Procès Honotua – L’entreprise voulait “éduquer” l’OPT au câble

    jeudi 4 février 2016

    Pour la troisième journée de procès de l’affaire du câble Honotua, qui s’est déroulée hier au palais de justice de Papeete, l’ancien directeur géneral (DG) de la société Alcatel Submarine Network (ASN) s’est expliqué devant le tribunal correctionnel. Jean Godeluck a déclaré à la barre avoir “consacré 34 ans de ma vie dans le sous-marin” et a indiqué que la société Alcatel avait commencé à étudier le marché polynésien dès 2002, en lançant une étude semblable à celle d’Axiom sur l’accessibilité de la 3G à la Polynésie française.
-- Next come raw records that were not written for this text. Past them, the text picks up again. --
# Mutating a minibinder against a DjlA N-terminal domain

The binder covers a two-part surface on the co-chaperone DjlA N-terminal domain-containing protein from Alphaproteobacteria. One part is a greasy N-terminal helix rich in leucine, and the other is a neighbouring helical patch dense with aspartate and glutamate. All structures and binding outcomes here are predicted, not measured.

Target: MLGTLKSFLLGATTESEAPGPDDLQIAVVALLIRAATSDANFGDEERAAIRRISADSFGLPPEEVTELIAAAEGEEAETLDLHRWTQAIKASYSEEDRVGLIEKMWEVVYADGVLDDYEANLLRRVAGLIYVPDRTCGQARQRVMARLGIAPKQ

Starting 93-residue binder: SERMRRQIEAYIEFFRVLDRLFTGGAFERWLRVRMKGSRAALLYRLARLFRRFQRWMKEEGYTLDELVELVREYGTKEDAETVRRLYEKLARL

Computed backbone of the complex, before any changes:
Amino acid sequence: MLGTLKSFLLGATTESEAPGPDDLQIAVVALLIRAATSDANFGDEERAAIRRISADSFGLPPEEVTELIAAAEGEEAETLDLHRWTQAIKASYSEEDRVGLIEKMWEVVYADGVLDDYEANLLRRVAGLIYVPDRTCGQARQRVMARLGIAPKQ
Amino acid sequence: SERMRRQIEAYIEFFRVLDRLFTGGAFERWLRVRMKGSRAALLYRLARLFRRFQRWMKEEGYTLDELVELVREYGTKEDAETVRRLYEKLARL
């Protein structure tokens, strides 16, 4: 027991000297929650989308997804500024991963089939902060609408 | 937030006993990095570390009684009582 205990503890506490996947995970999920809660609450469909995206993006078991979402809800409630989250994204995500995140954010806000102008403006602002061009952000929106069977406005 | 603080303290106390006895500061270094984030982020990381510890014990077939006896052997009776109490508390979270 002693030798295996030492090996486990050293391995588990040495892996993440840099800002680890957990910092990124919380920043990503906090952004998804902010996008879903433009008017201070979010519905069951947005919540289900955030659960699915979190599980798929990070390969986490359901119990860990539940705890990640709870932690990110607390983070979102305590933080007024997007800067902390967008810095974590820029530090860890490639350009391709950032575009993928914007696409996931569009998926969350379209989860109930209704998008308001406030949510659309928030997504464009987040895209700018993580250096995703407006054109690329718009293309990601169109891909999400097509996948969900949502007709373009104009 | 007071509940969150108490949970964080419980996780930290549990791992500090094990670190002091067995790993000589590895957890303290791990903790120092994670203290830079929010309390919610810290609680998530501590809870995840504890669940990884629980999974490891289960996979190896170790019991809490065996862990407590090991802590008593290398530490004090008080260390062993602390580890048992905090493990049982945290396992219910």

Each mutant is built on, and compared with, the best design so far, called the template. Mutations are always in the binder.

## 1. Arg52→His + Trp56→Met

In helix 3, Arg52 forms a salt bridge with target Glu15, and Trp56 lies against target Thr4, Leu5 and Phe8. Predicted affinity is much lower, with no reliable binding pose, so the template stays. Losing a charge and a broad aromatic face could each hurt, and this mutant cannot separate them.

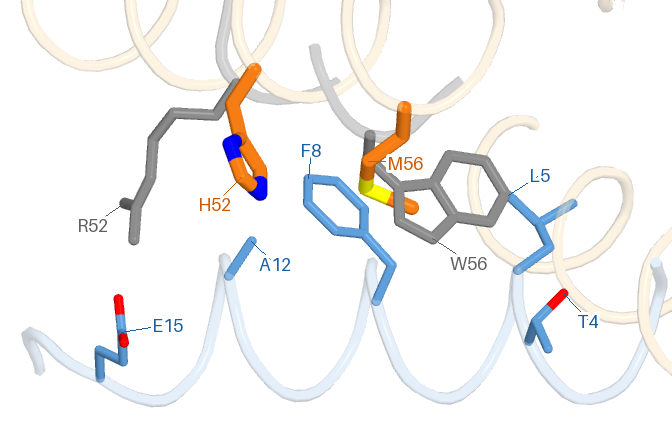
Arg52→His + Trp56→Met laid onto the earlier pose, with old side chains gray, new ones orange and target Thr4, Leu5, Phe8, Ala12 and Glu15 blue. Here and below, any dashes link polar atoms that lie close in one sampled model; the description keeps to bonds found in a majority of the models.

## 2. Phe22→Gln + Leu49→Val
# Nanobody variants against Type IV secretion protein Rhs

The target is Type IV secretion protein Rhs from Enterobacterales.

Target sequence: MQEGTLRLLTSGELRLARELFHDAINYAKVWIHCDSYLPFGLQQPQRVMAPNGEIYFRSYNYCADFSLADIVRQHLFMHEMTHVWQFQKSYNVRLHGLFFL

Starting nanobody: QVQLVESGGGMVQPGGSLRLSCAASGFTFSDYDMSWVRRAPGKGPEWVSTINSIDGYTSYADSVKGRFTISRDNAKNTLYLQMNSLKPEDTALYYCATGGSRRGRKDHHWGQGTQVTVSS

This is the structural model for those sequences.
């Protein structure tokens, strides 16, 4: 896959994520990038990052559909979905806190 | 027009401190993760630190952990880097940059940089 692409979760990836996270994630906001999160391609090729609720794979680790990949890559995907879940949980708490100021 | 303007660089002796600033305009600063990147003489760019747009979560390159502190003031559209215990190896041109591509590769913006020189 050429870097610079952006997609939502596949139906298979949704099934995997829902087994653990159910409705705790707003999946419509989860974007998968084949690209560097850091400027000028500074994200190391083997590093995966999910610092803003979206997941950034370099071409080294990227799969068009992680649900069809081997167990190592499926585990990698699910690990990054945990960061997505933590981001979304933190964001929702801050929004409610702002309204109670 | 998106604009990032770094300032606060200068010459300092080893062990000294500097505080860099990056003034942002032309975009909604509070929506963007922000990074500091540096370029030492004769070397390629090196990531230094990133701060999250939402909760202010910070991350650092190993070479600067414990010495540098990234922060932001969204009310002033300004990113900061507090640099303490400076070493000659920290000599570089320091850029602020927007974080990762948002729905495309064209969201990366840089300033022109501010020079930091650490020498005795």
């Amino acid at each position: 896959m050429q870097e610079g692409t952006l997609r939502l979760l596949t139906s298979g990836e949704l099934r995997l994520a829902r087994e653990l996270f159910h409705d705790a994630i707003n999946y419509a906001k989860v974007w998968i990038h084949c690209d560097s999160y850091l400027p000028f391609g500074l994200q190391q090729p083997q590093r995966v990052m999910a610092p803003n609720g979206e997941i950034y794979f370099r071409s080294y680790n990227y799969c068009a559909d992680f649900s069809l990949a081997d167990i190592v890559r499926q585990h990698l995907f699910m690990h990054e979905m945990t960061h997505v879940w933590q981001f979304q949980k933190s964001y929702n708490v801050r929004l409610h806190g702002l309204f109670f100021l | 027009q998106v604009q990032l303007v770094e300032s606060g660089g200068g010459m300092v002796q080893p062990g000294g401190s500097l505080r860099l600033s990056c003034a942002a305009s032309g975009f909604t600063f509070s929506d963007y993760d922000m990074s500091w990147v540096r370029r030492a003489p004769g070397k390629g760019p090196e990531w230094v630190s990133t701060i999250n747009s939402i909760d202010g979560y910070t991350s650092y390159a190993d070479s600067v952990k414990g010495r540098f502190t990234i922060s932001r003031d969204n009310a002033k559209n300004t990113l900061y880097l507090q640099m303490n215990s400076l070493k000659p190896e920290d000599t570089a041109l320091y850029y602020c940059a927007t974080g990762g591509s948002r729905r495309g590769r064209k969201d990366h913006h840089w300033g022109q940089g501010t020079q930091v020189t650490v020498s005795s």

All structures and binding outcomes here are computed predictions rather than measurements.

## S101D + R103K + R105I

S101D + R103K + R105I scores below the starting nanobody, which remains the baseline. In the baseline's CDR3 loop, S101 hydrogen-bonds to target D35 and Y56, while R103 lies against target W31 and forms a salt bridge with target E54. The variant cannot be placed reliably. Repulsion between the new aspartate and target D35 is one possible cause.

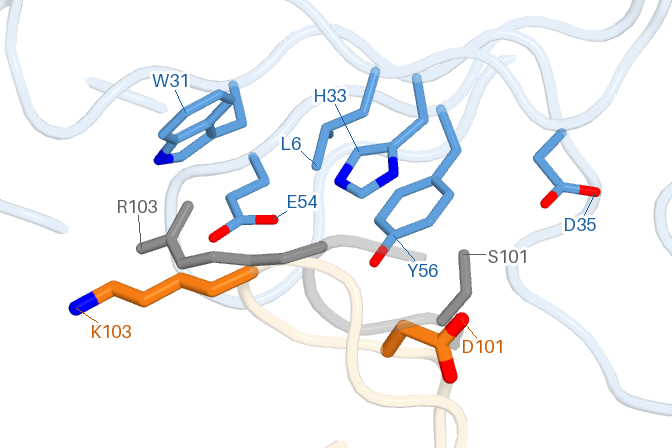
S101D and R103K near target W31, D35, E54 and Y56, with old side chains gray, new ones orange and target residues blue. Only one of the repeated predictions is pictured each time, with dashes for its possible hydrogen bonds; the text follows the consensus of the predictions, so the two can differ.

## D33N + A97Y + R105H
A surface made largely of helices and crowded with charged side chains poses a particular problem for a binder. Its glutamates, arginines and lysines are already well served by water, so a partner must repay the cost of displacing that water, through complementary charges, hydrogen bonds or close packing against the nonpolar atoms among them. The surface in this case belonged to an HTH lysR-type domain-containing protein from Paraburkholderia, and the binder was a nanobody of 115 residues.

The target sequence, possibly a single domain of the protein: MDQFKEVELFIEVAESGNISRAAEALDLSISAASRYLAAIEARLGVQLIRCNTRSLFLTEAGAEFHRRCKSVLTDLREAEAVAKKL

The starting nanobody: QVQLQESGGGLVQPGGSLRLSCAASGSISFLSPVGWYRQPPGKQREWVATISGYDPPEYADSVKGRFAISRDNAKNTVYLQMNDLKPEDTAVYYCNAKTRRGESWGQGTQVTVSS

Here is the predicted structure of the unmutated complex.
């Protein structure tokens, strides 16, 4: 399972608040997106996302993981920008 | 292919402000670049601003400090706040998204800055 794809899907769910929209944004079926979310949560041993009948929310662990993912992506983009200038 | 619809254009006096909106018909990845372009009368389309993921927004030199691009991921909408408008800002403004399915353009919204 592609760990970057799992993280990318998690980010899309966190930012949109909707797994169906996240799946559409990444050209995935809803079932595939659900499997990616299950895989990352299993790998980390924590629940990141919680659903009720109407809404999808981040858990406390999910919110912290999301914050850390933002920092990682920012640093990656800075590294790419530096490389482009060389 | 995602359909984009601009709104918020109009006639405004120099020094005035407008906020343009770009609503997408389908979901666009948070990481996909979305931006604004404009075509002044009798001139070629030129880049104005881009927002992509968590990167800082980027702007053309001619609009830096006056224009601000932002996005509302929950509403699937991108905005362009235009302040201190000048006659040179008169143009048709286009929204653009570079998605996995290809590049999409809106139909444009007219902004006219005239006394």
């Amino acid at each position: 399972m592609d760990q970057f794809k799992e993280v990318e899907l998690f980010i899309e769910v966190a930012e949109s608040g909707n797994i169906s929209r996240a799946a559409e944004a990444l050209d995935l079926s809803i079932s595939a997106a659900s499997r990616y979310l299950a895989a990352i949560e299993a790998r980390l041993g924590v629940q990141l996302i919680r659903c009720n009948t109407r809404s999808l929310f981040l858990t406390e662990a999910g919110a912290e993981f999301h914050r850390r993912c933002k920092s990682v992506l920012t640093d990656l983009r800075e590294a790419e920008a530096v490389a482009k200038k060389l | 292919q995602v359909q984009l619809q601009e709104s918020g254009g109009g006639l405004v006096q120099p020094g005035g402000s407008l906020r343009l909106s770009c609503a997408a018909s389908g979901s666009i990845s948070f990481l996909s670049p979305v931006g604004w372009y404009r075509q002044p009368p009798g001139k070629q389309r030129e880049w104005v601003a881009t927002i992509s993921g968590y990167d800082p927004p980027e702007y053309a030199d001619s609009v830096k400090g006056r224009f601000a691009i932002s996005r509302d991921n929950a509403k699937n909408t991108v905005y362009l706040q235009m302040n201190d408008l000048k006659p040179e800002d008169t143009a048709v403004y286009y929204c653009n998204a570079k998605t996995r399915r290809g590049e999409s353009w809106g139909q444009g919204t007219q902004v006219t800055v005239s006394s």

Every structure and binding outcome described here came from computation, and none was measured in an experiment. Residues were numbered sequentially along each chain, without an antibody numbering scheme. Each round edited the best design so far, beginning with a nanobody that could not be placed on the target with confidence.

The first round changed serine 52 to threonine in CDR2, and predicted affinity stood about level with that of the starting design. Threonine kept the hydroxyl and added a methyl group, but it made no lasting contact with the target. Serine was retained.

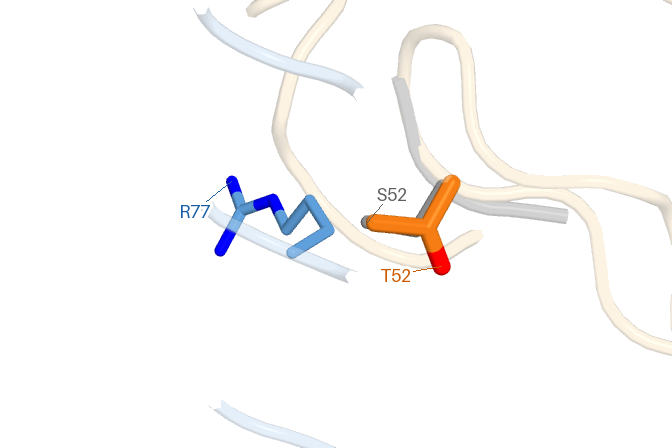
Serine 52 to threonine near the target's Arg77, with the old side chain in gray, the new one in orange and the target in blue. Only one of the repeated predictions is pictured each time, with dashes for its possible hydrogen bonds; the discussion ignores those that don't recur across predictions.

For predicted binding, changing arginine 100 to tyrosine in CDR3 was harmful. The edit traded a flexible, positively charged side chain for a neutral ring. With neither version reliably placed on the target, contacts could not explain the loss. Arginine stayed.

Par ailleurs, il a déclaré qu’Oscar Temaru avait rencontré en 2004 les hauts dirigeants d’Alcatel-Lucent, “le but était de voir comment Alcatel pouvait introduire la 3G en Polynésie française”. Selon l’ancien directeur général de la SAS ASN, c’est à ce moment-là que l’idée des câbles sous-marins a été évoquée.
    L’idée était “d’éduquer” l’OPT aux câbles sous-marins, l’objet était d’apprendre aux gens de l’OPT les règles du sous-marin. En 2005, lorsqu’Oscar Temaru reprend le pouvoir, le projet est relancé. De nouveaux pourparlers entre les deux parties se font et Alcatel conseille et forme l’OPT sur le dossier.
    “J’étais occupé sur d’autres dossiers à l’époque, celui-ci était plus traité par Georges Krebs, mais je validais les grandes décisions”, a poursuivi Jean Godeluck. “J’ai donné mon accord pour les noms des consultants que nous avons proposés à l’OPT”, a-t-il confirmé à la barre. Il justifie ces propositions par le fait qu’à l’époque, aucun appel d’offres n’était lancé et Alcatel ne faisait que conseiller. Il ajoutera par ailleurs être “venu en Polynésie française que le jour de la signature du contrat”.
    Jean Godeluck a indiqué ne pas connaître M. Savary, mais bien connaître M. Billy qui avait longtemps travaillé au sein de son équipe. Il a ajouté à la barre : “Le monde du sous-marin est un microcosme, tout le monde se connaît et tout le monde a travaillé pour tout le monde.” L’ancien DG admet que des informations ont été échangées en amont, mais avant que le cahier des charges ne soit rédigé et seulement “pour servir le client”. Il a ajouté que “l’échange d’informations est habituel. Si ça avait été une société autre que la nôtre et qu’elle était compétente, cela ne nous aurait pas dérangés outre mesure”, a affirmé le prévenu.  
    Alcatel s’est positionné sur l’appel d’offres après. Le prévenu a à nouveau indiqué que “cela arrive fréquemment que des consultants au début d’un projet finissent par se positionner sur un appel d’offres par la suite. Le client nous utilise comme un système d’apprentissage puis, à un moment, il considère avoir acquis suffisamment de maturité pour lancer un appel d’offres. C’est ce qu’il s’est passé.”

    M.-C.C.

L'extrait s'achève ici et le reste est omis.